- Holyrood to investigate health secretary over iPad use
- Michael Matheson racked up an £11,000 roaming bill while on holiday in Morocco
- SNP minister admitted his sons had used it to stream football
- He said he only found out how the bill was accrued after it caused a political row
- Health secretary initially billed the taxpayer for the charge before saying he would pay it himself
- Scottish Tories call for him to go after accusing him of misleading the public
The Scottish Parliament has launched an investigation into the health secretary after he racked up an £11,000 roaming bill on an official iPad.
Michael Matheson had initially billed the taxpayer for the charge before saying he would pay it himself months later when it became public knowledge.
He had denied that it was used for personal reasons on his holiday to Morocco in 2022 but later admitted his sons streamed football on it.
In a tearful admission to MSPs, the SNP minister said he was trying to protect his family.
First Minister Humza Yousaf has given Matheson his full support but the Scottish Tories are pushing for a no-confidence vote in him.
Holyrood’s corporate body will carry out the probe to ensure the minister followed the MSP Code of Conduct.
A spokesperson for the Scottish Parliament said on Thursday: “The SPCB met this morning to consider its next steps with regard to Michael Matheson’s statement to Parliament last week.
“While, as previously made clear, there is no mechanism for members to self-refer to the SPCB, the Corporate Body has a vital interest in the integrity of the Members’ Expenses Scheme, the principle that SPCB funded resources are used for parliamentary purposes and that there is public confidence in these matters.
“The Corporate Body will therefore undertake an investigation in line with its duties under the MSP Code of Conduct.
“The investigation will consider whether the claims for £11,000 of public money, incurred through data roaming charges, were proper and met the requirements of the Scheme and whether resources were used for parliamentary purposes in accordance with all SPCB policies.
“The SPCB will seek to conclude its investigation promptly and its findings in fact, will be published.
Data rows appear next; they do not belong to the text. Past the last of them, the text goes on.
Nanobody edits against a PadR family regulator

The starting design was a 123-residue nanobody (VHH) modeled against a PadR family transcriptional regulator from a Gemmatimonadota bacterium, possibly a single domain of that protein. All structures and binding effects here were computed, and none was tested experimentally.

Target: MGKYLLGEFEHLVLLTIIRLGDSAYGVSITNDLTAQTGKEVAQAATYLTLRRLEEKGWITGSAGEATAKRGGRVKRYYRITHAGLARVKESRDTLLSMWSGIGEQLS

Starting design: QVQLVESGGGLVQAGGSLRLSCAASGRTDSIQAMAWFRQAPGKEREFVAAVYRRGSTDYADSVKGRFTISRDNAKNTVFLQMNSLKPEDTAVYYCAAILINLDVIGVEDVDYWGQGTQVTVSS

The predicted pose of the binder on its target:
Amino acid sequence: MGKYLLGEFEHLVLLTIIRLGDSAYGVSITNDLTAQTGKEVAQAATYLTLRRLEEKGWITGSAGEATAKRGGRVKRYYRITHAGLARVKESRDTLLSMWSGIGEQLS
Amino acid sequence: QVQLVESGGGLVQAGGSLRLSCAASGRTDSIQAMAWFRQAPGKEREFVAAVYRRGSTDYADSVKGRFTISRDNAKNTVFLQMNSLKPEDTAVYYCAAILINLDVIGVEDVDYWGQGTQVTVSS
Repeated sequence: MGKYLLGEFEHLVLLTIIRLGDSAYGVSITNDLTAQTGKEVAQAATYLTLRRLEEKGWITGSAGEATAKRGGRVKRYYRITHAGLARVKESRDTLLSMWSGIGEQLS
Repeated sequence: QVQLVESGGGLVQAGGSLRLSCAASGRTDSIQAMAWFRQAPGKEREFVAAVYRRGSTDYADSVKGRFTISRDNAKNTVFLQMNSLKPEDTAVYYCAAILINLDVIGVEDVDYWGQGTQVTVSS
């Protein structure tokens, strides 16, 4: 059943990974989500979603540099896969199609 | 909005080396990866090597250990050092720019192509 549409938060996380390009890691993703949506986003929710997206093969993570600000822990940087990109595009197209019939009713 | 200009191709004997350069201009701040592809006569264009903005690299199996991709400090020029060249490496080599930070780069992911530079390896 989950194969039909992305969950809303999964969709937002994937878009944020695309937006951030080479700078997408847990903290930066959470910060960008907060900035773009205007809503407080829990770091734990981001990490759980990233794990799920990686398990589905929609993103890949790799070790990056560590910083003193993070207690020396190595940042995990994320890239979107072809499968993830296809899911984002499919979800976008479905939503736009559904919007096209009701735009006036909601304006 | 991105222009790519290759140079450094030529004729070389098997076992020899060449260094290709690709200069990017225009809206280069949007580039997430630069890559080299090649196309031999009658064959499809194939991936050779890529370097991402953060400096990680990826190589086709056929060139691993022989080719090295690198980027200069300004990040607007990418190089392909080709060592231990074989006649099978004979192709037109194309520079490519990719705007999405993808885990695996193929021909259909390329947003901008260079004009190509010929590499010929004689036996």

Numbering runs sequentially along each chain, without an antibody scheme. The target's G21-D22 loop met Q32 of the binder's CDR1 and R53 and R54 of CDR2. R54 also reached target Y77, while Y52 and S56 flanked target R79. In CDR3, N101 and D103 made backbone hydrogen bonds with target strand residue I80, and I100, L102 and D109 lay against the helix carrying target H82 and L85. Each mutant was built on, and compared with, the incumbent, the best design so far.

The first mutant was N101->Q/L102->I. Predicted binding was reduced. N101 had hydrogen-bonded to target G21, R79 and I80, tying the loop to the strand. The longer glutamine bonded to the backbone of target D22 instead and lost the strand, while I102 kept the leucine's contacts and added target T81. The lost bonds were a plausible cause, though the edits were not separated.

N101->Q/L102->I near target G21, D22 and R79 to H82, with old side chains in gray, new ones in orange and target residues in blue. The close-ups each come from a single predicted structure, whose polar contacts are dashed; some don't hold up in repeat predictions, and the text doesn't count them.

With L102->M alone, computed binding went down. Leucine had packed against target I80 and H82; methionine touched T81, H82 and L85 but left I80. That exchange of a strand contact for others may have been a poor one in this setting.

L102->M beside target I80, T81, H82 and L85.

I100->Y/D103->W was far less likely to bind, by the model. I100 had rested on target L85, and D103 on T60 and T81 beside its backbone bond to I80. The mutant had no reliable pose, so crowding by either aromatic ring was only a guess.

Depending on those findings, there may be a number of options open to the SPCB, as set out in Section 9 of the Code of Conduct, including referral to the Standards, Procedures and Public Appointments Committee (SPCB).”
Such a referral could result in him losing access to “all or part” of his parliamentary expenses “for such period and to such extent as the SPCB may specify” if found to have submitted an “improper claim”, while other unspecified action can be taken if he was found to have misused parliamentary “facilities and services”.
The body said in light of the investigation it will no longer comment on “any matters that could have a bearing on this process or provide a running commentary”.
Following FMQs on Thursday, journalists attempted to question Matheson but the minister said he would not comment will the probe is under way.
During the question session, Douglas Ross accused Matheson of attempting to “dupe” the Scottish taxpayer out of £11,000.
“If government ministers need to be honest why is Michael Matheson still in a job?” Douglas Ross asked Yousaf.
The First Minister insisted the health secretary made an “honest mistake” but Ross said questions remain unanswered and accused the minister of misleading the public.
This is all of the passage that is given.